Great expectations in music: violation of rhythmic expectancies elicits late frontal gamma activity nested in theta oscillations

TL;DR

This study investigates how the brain's oscillatory activity responds to rhythmic violations in music, revealing that late gamma activity nested in theta oscillations reflects the updating of predictive models during rhythm perception.

Contribution

It uncovers the specific oscillatory responses, including late gamma activity nested in theta oscillations, associated with processing rhythmic deviations and updating predictive models in the brain.

Findings

Rhythmic deviations elicited MMN and P3a responses.

Late gamma activity was observed only for rhythmic deviants, not omissions.

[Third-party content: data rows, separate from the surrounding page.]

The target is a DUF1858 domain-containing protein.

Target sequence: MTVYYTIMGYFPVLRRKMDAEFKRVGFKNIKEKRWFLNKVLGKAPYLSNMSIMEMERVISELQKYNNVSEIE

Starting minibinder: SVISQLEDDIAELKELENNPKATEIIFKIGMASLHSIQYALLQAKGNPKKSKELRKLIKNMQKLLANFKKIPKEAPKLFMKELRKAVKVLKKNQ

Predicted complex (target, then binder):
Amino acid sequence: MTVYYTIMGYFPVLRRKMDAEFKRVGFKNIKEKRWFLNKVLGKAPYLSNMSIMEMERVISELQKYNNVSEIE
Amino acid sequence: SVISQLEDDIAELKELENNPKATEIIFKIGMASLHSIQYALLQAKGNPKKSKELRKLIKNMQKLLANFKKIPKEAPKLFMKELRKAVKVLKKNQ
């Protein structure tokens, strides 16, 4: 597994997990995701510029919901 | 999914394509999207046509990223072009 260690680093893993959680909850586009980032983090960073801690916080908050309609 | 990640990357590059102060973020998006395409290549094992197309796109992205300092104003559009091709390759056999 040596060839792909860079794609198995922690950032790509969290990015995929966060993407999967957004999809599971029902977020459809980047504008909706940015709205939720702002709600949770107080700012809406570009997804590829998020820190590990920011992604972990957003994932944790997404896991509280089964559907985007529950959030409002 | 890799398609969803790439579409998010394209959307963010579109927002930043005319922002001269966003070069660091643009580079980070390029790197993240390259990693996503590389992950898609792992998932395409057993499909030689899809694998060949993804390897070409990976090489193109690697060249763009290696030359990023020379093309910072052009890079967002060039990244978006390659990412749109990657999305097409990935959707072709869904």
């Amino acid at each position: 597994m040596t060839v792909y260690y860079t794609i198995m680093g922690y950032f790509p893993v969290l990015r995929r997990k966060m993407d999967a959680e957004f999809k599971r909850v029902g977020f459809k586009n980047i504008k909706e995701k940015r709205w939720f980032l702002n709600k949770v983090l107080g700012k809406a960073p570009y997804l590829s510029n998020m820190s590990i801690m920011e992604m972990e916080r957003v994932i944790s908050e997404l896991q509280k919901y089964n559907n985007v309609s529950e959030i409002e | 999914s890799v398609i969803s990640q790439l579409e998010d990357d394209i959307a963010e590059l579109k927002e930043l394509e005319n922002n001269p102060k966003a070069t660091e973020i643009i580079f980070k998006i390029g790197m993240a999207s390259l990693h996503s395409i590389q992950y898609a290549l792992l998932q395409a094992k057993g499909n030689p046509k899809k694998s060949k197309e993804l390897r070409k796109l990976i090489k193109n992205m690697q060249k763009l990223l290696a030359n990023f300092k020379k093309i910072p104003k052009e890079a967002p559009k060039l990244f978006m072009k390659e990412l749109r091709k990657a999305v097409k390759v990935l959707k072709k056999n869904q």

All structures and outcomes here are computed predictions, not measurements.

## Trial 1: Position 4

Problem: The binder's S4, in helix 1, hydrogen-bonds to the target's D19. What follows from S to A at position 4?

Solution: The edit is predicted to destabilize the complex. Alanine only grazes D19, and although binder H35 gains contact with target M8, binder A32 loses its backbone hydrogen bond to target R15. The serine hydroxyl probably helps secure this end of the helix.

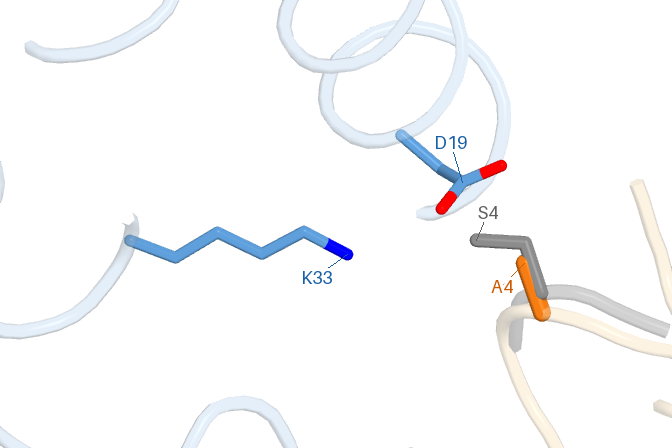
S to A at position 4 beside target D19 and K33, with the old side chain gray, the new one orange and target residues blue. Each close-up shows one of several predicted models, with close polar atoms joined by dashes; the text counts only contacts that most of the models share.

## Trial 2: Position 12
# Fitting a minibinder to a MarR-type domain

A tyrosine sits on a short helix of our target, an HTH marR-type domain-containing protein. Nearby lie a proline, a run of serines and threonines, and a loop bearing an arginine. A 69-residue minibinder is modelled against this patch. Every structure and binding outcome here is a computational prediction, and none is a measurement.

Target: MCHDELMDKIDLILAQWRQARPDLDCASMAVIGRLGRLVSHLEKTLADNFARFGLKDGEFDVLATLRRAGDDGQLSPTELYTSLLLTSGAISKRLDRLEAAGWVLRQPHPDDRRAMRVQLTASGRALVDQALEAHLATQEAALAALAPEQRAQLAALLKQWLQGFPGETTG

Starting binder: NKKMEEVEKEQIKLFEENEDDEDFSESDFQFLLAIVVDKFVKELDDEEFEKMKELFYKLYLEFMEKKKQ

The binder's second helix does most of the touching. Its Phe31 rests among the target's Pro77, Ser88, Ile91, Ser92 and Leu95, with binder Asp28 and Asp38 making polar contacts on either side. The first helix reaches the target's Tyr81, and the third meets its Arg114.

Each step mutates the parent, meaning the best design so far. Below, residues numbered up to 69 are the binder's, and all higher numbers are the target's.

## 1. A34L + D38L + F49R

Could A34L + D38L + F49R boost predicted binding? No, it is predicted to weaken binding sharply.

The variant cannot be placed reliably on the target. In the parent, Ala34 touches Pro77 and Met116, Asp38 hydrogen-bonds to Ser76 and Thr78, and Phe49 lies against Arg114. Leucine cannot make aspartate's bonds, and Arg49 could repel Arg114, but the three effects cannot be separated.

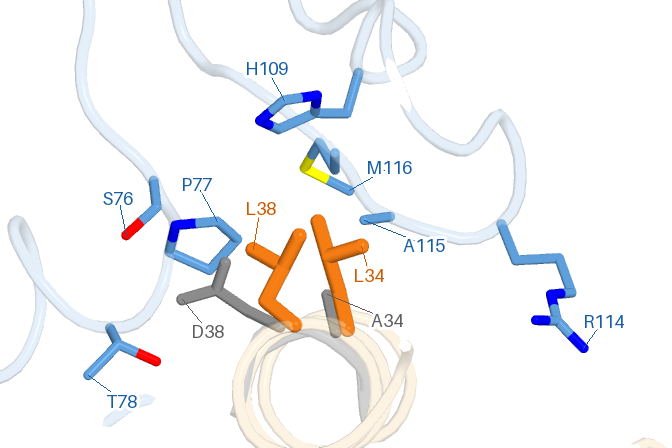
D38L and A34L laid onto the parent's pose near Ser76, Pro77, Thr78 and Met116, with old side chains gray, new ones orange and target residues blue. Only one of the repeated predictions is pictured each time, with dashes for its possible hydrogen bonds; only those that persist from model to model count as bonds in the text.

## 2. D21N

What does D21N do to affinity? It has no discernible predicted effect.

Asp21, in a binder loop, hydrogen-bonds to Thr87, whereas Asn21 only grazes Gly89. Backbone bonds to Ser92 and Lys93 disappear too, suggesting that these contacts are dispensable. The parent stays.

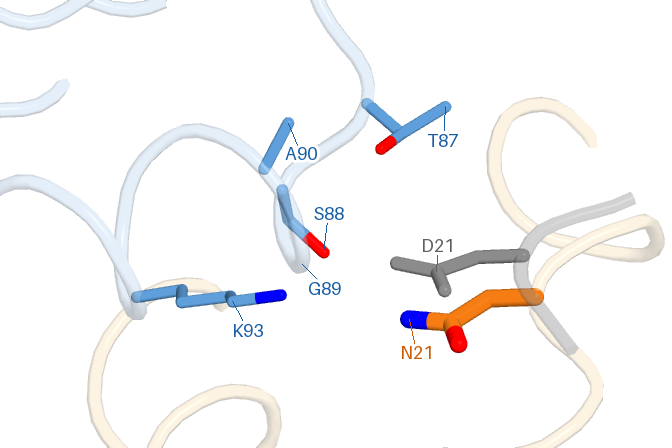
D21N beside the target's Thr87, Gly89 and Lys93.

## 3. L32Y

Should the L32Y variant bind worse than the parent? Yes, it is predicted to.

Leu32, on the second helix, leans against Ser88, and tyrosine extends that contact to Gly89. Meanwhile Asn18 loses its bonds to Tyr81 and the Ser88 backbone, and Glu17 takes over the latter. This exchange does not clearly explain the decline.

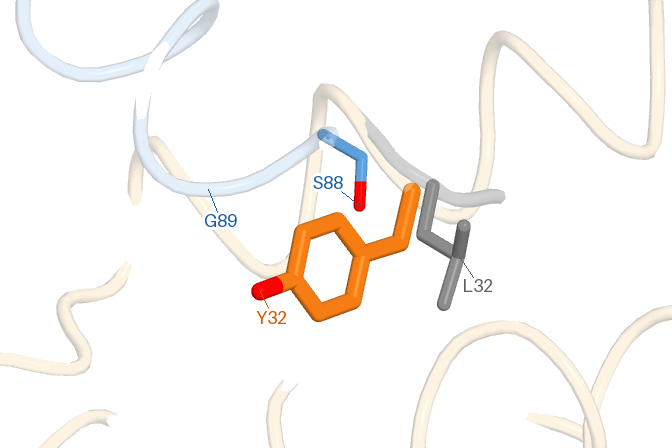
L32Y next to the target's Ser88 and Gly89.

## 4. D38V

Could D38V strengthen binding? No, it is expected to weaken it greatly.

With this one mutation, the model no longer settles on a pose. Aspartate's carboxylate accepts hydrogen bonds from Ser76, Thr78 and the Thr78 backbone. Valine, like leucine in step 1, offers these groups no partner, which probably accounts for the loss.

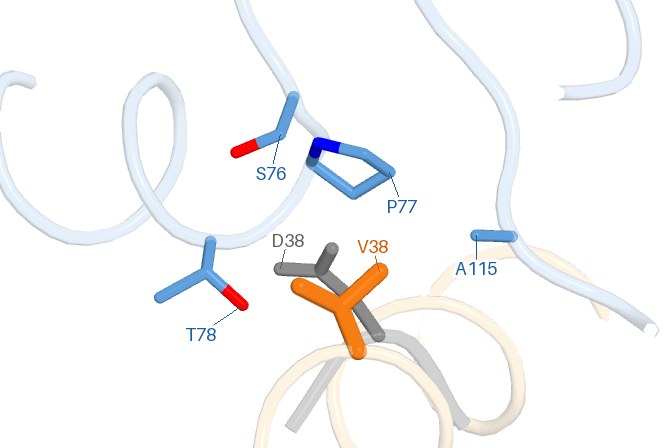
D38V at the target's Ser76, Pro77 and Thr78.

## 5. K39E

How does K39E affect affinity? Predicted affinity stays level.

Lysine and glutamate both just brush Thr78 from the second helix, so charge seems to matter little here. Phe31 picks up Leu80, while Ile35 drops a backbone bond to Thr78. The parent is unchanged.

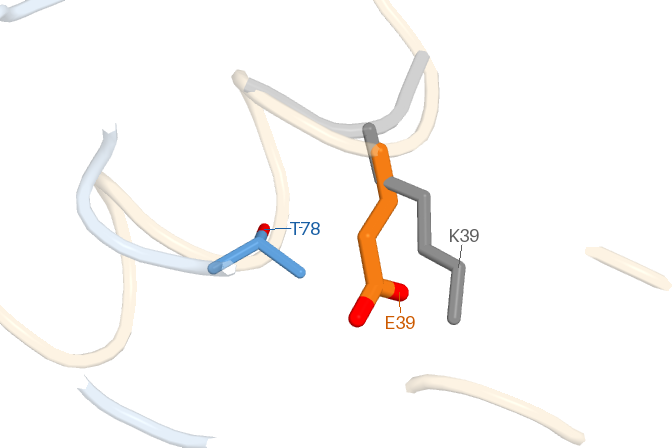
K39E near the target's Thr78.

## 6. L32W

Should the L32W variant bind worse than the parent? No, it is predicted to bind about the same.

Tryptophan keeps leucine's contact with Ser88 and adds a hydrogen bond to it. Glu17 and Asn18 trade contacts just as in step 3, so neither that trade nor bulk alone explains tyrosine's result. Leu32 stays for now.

Gamma oscillations correlated with P3a amplitude and nested in theta oscillations.

Abstract

Rhythm processing involves building expectations according to the hierarchical temporal structure of auditory events. Although rhythm processing has been addressed in the context of predictive coding, the properties of the oscillatory response in different cortical areas is still not clear. We explored the oscillatory properties of the neural response to rhythmic incongruence and explored the cross-frequency coupling between multiple frequencies to provide links between the concepts of predictive coding and rhythm perception. We designed an experiment to investigate the neural response to rhythmic deviations in which the tone either arrived earlier than expected or the tone in the same metrical position was omitted. These two manipulations modulate the rhythmic structure differently, with the former creating a larger violation of the general structure of the musical stimulus than the latter. Both deviations resulted in an MMN response, whereas only the rhythmic deviant resulted in a subsequent P3a. Rhythmic deviants due to the early occurrence of a tone, but not omission deviants, elicited a late high gamma response (60-80 Hz) at the end of the P3a over the left frontal region, which, interestingly, correlated with the P3a amplitude over the same region and was also nested in theta oscillations. The timing of the elicited high-frequency gamma oscillations related to rhythmic deviation suggests that it might be related to the update of the predictive neural model, corresponding to the temporal structure of the events in higher-level cortical areas.